O uso dos  agentes biológicos nos últimos 19 anos demonstraram um maior controle da inflamação da mucosa intestinal e das fístulas na DCP. Este fato criou uma demanda cirúrgica antes e durante o tratamento clínico com medicamentos com o objetivo de realizar pequenos procedimentos, tais como a retirada do tecido de granulação do trajeto, ampliação dos orifícios das fístulas e locação de sedenho que aumentam as chances de indução da remissão (tabela 2). Em 2014, num estudo retrospectivo, multicêntrico, brasileiro, pudemos avaliar 78 pacientes em uso de terapia biológica associado a cirurgias programadas em um seguimento médio de 48,2 meses, sendo que 52,6% apresentaram remissão perianal completa (definida como a ausência de secreção perianal e ausência de sedenho).

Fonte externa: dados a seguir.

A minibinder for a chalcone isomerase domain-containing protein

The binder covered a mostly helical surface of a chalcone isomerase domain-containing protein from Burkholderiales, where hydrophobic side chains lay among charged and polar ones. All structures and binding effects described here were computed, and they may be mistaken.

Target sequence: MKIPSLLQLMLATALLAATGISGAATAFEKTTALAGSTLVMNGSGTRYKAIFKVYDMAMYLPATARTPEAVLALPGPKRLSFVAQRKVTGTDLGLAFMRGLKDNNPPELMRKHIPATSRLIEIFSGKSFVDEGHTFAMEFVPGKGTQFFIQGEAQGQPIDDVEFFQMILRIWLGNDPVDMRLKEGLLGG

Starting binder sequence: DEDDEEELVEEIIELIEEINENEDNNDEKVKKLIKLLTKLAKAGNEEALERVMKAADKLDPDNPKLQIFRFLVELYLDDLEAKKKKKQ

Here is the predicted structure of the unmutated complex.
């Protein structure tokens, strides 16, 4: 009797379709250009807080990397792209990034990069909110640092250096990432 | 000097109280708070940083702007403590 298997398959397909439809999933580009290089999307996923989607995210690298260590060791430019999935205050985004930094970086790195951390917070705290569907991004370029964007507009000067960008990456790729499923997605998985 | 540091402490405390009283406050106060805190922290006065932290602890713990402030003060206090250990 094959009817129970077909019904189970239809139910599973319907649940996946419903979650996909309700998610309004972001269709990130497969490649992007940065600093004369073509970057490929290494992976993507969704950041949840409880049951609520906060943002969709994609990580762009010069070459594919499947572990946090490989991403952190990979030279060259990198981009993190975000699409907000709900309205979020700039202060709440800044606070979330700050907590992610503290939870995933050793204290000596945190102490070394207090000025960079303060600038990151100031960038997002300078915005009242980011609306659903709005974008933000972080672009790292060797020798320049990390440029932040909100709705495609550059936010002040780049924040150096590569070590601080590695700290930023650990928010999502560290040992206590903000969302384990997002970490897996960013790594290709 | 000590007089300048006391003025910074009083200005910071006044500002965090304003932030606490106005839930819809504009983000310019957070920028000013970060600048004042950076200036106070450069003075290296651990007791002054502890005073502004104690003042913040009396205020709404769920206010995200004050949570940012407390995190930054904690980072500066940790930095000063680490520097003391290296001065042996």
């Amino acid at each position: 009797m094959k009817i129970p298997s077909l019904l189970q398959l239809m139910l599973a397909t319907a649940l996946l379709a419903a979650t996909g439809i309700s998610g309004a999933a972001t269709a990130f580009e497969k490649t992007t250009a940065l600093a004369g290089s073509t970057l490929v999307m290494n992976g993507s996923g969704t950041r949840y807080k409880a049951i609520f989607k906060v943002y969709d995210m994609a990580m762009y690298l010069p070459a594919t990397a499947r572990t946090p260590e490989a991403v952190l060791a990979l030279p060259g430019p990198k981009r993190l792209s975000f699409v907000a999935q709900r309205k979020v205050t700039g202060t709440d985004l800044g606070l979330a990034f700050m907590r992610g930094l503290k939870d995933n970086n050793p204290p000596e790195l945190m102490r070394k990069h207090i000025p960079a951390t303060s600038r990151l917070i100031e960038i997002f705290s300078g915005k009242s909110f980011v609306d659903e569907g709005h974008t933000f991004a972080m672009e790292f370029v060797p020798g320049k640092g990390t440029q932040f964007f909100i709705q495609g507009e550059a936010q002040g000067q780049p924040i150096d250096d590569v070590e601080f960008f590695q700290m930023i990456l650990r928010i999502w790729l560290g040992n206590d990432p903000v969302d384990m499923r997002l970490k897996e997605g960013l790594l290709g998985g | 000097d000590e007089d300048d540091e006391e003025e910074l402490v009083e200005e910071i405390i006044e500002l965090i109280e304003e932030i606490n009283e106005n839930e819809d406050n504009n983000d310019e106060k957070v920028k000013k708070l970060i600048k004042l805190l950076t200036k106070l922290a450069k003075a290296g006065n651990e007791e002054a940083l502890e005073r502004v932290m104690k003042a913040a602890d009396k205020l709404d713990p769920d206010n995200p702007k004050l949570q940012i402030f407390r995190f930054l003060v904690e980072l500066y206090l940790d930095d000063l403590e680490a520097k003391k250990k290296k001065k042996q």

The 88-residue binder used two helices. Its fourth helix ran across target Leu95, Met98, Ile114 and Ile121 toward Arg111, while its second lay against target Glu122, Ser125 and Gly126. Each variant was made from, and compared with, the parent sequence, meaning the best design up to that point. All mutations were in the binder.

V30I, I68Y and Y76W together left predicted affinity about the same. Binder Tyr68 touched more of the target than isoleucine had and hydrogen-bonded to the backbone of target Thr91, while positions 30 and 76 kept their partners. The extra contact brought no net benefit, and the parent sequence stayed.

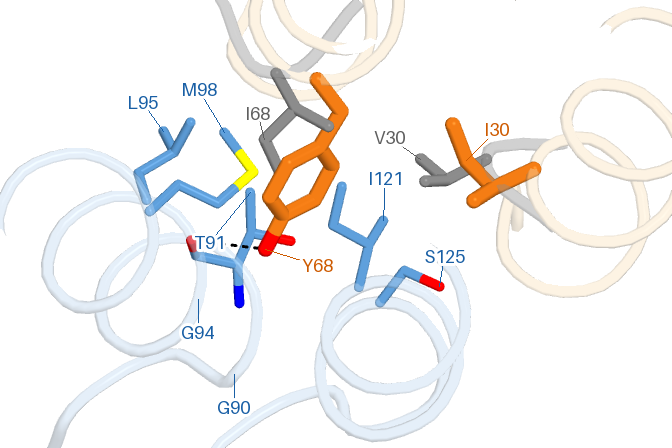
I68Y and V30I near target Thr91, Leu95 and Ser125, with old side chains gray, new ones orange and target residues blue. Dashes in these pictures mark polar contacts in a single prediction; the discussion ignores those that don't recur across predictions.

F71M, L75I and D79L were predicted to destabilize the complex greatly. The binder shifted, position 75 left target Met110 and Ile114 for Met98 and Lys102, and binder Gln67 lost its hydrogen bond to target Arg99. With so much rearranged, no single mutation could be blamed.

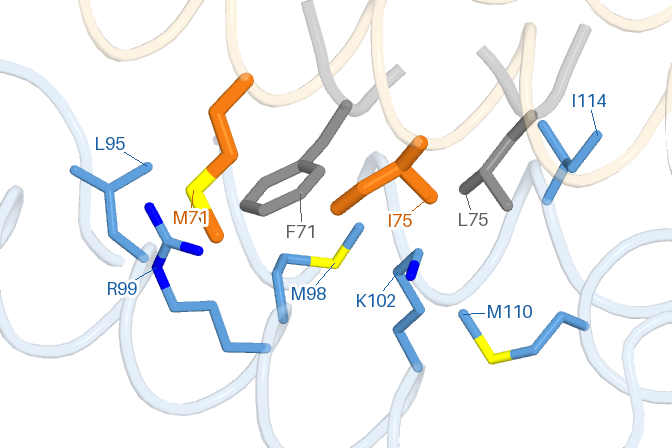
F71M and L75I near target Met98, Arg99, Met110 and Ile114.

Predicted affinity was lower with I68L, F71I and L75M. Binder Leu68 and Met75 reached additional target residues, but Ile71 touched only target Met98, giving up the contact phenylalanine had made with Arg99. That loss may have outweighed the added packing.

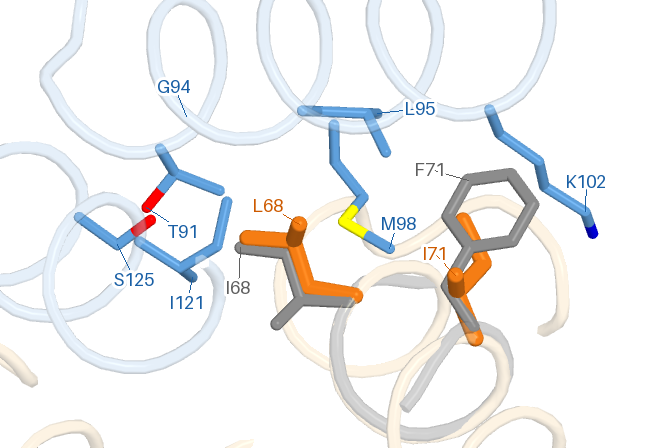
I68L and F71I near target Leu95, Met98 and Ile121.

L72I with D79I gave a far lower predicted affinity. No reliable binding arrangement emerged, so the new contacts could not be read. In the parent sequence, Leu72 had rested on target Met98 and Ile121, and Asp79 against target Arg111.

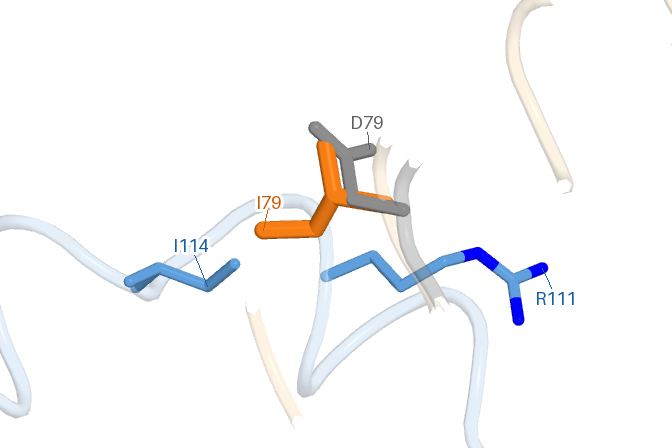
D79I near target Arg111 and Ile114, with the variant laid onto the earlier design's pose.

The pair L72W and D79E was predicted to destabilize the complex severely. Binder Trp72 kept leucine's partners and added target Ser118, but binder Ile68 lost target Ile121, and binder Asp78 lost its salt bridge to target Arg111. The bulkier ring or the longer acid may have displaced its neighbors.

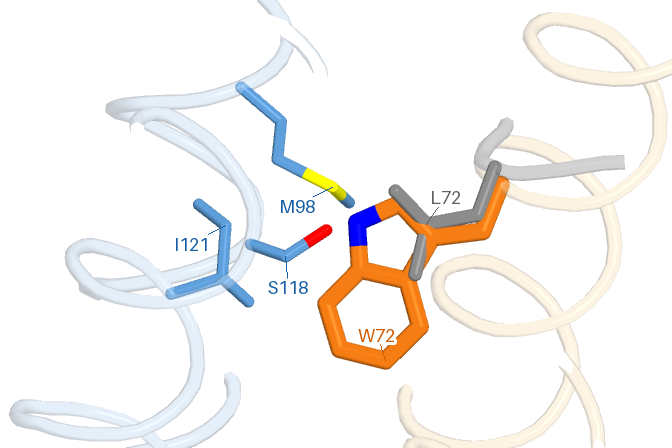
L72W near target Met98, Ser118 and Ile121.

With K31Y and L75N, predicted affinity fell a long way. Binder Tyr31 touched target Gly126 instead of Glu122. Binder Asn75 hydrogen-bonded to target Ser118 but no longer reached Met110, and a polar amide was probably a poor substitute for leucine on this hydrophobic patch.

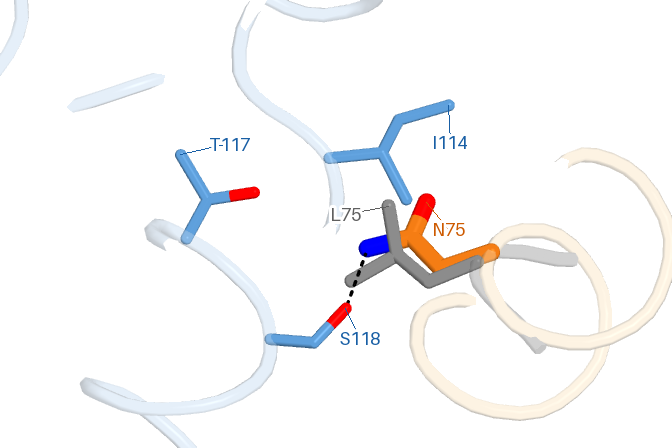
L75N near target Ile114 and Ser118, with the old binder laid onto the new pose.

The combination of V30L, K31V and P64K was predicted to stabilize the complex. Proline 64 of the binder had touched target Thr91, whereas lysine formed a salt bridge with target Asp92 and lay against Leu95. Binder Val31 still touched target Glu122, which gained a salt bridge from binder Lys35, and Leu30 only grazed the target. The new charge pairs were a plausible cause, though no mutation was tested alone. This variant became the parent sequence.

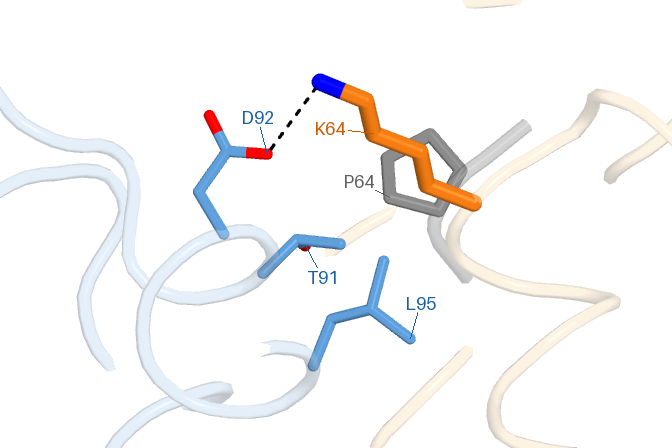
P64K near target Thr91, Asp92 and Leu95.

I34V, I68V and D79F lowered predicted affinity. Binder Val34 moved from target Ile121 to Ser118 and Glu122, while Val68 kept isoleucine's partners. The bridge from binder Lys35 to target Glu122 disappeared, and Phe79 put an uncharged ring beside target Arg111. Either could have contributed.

Em conclusão, os pacientes com DC perianal séptica devem ser submetidos inicialmente ao EPA com o objetivo de realizar procedimento de drenagem e controle do dano com a locação de sedenho. E em função da resposta ao tratamento medicamentoso outras cirurgias devem ser realizadas na tentativa de promover a remissão perianal completa. Em outras palavras, o cirurgião esta diante de um novo paradigma, atuar de maneira ativa com cirurgias programadas para potencializar a eficácia dos medicamentos e evitar as complicações da DCP, favorecendo o aumento do número de pacientes em remissão perineal. Os antimicrobianos são usados como terapia de ponte. Os anti-TNFs são a primeira opção de tratamento medicamentoso. Além disso, imunossupressores são efetivos para a manutenção da remissão como monoterapia ou associados aos agentes biológicos.